3. Denying the dangers of the gay lifestyle
When Bloomberg last January reported that gonorrhea and syphilis are rising significantly in the United States, mainly among homosexual men, it opened by saying the problem was something “the government said is linked to inadequate testing among people stymied by homophobia and limited access to health care.” Quoting a Centers for Disease Control and Prevention official and an epidemiologist, Bloomberg suggested that “homophobia” was the major cause behind the rise in these two sexually transmitted diseases. Not until the final paragraph did the news organization mention a rise in “unprotected sex among gay men.” Bloomberg gets a spot on this list for helping perpetuate the myth that the high risks of mental illness, sexually transmitted diseases, and substance abuse among homosexual men and women are mostly due to oppressive societal attitudes rather than the gay lifestyle itself.

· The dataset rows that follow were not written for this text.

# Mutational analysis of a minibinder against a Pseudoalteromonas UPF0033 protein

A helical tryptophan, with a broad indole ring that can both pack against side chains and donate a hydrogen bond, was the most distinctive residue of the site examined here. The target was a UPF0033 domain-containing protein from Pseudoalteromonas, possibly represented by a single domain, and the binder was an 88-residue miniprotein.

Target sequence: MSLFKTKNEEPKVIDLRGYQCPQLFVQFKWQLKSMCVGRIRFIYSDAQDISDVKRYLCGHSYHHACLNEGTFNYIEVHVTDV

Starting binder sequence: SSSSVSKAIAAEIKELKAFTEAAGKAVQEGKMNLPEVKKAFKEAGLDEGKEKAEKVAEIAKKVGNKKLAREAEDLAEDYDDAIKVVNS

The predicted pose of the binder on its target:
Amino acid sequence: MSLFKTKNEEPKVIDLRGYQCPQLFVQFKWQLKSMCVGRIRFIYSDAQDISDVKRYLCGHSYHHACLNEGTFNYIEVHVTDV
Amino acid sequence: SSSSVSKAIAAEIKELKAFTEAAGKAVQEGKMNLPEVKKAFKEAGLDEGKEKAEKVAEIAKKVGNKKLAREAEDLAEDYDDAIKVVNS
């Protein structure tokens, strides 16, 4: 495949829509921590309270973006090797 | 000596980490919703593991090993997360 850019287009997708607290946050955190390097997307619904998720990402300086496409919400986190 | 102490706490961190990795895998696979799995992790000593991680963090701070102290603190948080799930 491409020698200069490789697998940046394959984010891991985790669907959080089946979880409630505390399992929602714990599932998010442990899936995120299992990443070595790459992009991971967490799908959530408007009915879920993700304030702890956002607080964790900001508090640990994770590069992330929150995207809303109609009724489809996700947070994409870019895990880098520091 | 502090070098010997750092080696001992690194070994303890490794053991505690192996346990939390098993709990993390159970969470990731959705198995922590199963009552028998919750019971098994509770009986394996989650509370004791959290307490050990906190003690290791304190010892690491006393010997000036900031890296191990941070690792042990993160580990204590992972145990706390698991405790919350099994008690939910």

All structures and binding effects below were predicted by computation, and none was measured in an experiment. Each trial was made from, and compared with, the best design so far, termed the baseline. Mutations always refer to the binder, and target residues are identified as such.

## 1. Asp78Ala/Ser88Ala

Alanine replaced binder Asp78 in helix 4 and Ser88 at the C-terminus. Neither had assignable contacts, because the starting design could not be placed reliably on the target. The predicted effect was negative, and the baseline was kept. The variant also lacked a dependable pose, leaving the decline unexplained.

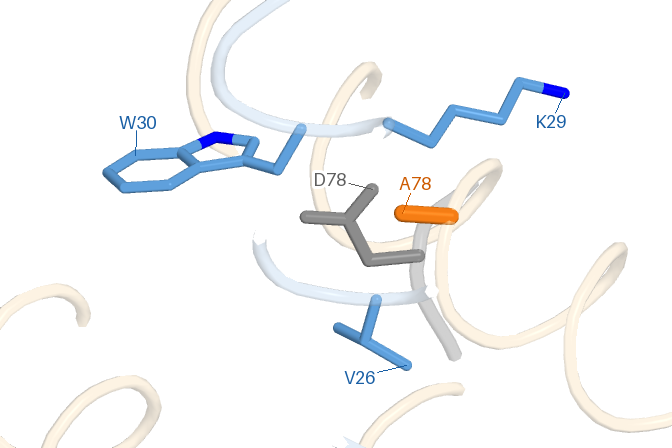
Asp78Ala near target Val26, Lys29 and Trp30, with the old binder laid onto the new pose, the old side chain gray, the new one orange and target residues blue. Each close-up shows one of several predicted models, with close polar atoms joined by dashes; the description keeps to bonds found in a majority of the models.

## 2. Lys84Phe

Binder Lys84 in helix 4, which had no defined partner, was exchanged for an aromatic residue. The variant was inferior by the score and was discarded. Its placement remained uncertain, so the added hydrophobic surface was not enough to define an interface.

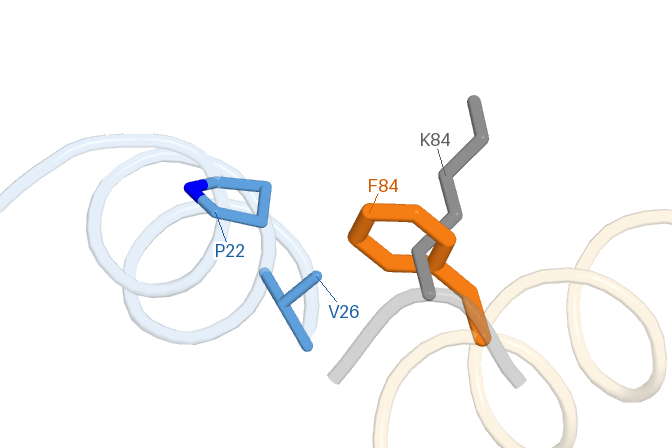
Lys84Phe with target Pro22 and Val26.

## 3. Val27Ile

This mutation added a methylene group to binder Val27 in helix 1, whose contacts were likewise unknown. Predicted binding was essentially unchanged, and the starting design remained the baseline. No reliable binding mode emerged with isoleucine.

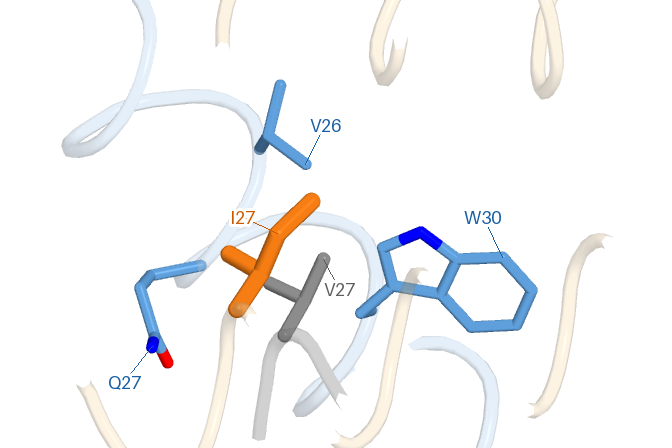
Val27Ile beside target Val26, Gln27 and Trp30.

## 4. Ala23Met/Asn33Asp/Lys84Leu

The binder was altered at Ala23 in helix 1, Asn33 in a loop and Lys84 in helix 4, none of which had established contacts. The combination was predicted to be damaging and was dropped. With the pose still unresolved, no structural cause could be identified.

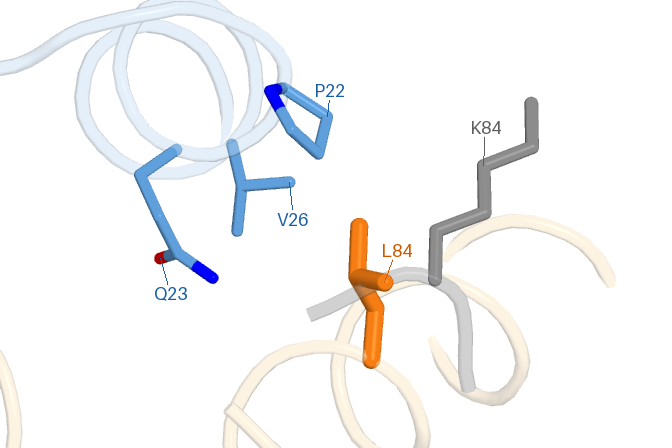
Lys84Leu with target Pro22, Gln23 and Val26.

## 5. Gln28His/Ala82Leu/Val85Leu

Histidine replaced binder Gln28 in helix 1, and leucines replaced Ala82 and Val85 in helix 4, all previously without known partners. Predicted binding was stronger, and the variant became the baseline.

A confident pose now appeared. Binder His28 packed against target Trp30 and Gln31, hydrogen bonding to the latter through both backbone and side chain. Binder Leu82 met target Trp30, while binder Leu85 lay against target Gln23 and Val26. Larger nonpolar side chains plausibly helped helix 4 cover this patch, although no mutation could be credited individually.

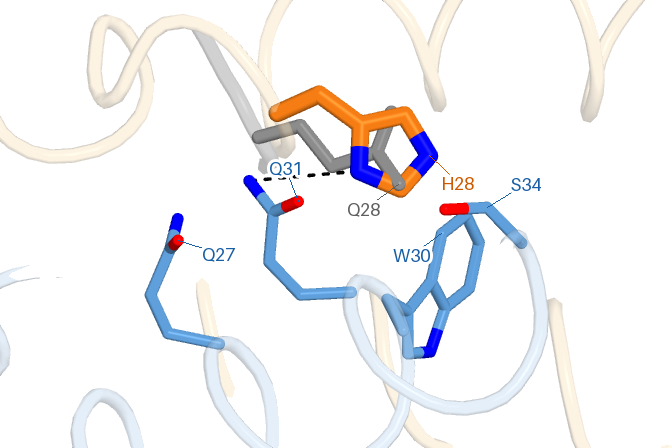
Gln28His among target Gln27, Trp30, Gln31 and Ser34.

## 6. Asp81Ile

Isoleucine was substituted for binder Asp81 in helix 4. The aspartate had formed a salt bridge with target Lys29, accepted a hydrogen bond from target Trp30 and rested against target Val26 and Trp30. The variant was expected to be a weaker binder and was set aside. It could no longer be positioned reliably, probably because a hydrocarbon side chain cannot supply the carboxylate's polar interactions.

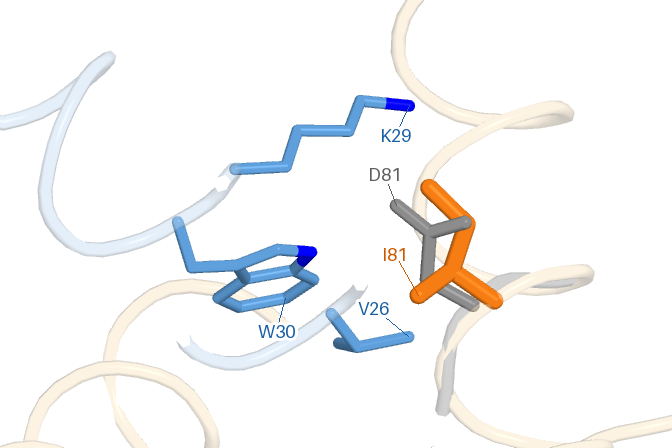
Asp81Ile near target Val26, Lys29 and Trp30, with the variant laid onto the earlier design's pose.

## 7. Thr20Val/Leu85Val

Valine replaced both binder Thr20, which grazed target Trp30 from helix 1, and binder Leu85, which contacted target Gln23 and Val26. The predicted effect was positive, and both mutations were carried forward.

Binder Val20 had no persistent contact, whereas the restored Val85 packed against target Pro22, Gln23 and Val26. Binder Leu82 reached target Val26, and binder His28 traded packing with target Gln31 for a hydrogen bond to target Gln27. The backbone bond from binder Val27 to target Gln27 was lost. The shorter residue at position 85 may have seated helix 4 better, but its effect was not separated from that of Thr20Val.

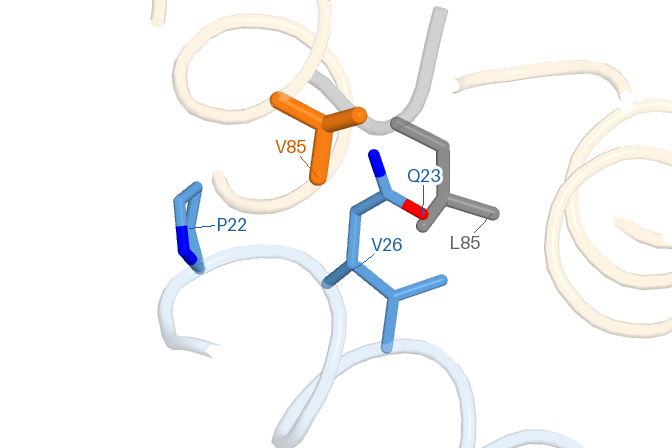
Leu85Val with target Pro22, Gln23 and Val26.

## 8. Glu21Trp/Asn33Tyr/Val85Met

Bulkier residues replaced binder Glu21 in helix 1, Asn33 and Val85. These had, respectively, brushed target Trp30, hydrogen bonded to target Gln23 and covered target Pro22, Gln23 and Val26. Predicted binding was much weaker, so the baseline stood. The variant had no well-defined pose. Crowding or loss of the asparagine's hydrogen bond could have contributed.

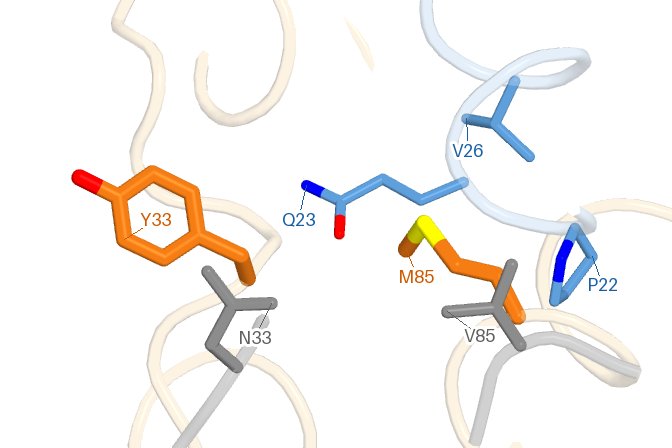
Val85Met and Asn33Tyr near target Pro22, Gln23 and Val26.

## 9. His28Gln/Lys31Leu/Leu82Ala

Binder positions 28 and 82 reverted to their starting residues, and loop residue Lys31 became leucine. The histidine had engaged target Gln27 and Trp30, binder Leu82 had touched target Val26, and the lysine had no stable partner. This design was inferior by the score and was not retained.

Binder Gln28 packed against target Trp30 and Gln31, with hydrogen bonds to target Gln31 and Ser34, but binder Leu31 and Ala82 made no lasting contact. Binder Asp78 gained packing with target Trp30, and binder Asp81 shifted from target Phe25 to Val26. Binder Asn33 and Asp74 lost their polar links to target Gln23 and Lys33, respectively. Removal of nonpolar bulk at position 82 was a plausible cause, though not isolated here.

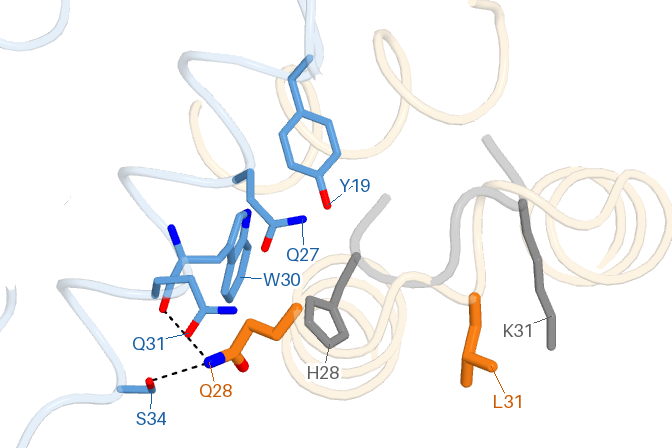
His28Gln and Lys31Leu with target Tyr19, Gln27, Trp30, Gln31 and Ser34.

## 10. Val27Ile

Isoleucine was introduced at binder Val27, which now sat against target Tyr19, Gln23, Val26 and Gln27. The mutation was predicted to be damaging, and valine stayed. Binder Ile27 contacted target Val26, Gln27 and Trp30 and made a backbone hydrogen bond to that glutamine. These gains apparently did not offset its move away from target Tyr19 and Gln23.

4. Searching for extraterrestrials
Researchers over at the SETI Institute continue to scan outer space for radio signals or other signs of aliens, although no evidence for extraterrestrial intelligence—or life, for that matter—has turned up outside of abduction conspiracy circles. David Black, who became president of the institute in April, said SETI researchers are interested in looking not just at the heavens but also at social interactions on Earth to “figure out what they might tell us about alien life. How long will we survive? How would we interpret a message? Should we send a message, or is that inviting danger?”
5. The “overpopulation” crisis
Speaking of Earth, both Newsweek and the Proceedings of the National Academy of Sciences published articles recently bewailing the number of humans on the planet—a worry that has plagued us since Thomas Robert Malthus invented it in 1798. Newsweek suggested more abortion and contraception was the solution, and the PNAS writers even complained a World War III wouldn’t be deadly enough to solve the impending “overpopulation” crisis. Yet, experience has shown over and over that scientific ingenuity has provided solutions to problems of food supply. It is wars and regional conflicts, political oppression, and poverty that result in malnourishment, not a shortage of available food. People are a source of wealth, not a drain on it. In Europe, economies are stagnating because of the low birthrate.
6. Gender as a social construct
The all-women’s Holyoke College in South Hadley, Mass., blazed a new trail in September by establishing a new policy for transgender students. It became the first U.S. women’s school to permit the enrollment of “self-identified women”—meaning students who claim to be transgender without any doctor’s letter or other legal documentation to back it up. Under this policy, a male can enroll as long as he feels himself to be a woman at the time, no questions asked. At Holyoke, gender is no longer based on DNA but on a social construct.
7. The imaginative multiverse theory
“There doesn’t seem to be anything unique about the event we call the big bang,” theoretical physicist Frank Wilczek, from the Massachusetts Institute of Technology, said recently. “It is a reproducible event that could and would happen again, and again, and again.” Wilczek was defending multiverse theory—the idea, espoused by some scientists, that there are multiple universes, not one. Problem is, there’s no convincing scientific evidence for a multiverse, or any way of disproving one. Multiverse theory closes out our anti-science list for having a bigger basis in imagination than evidence.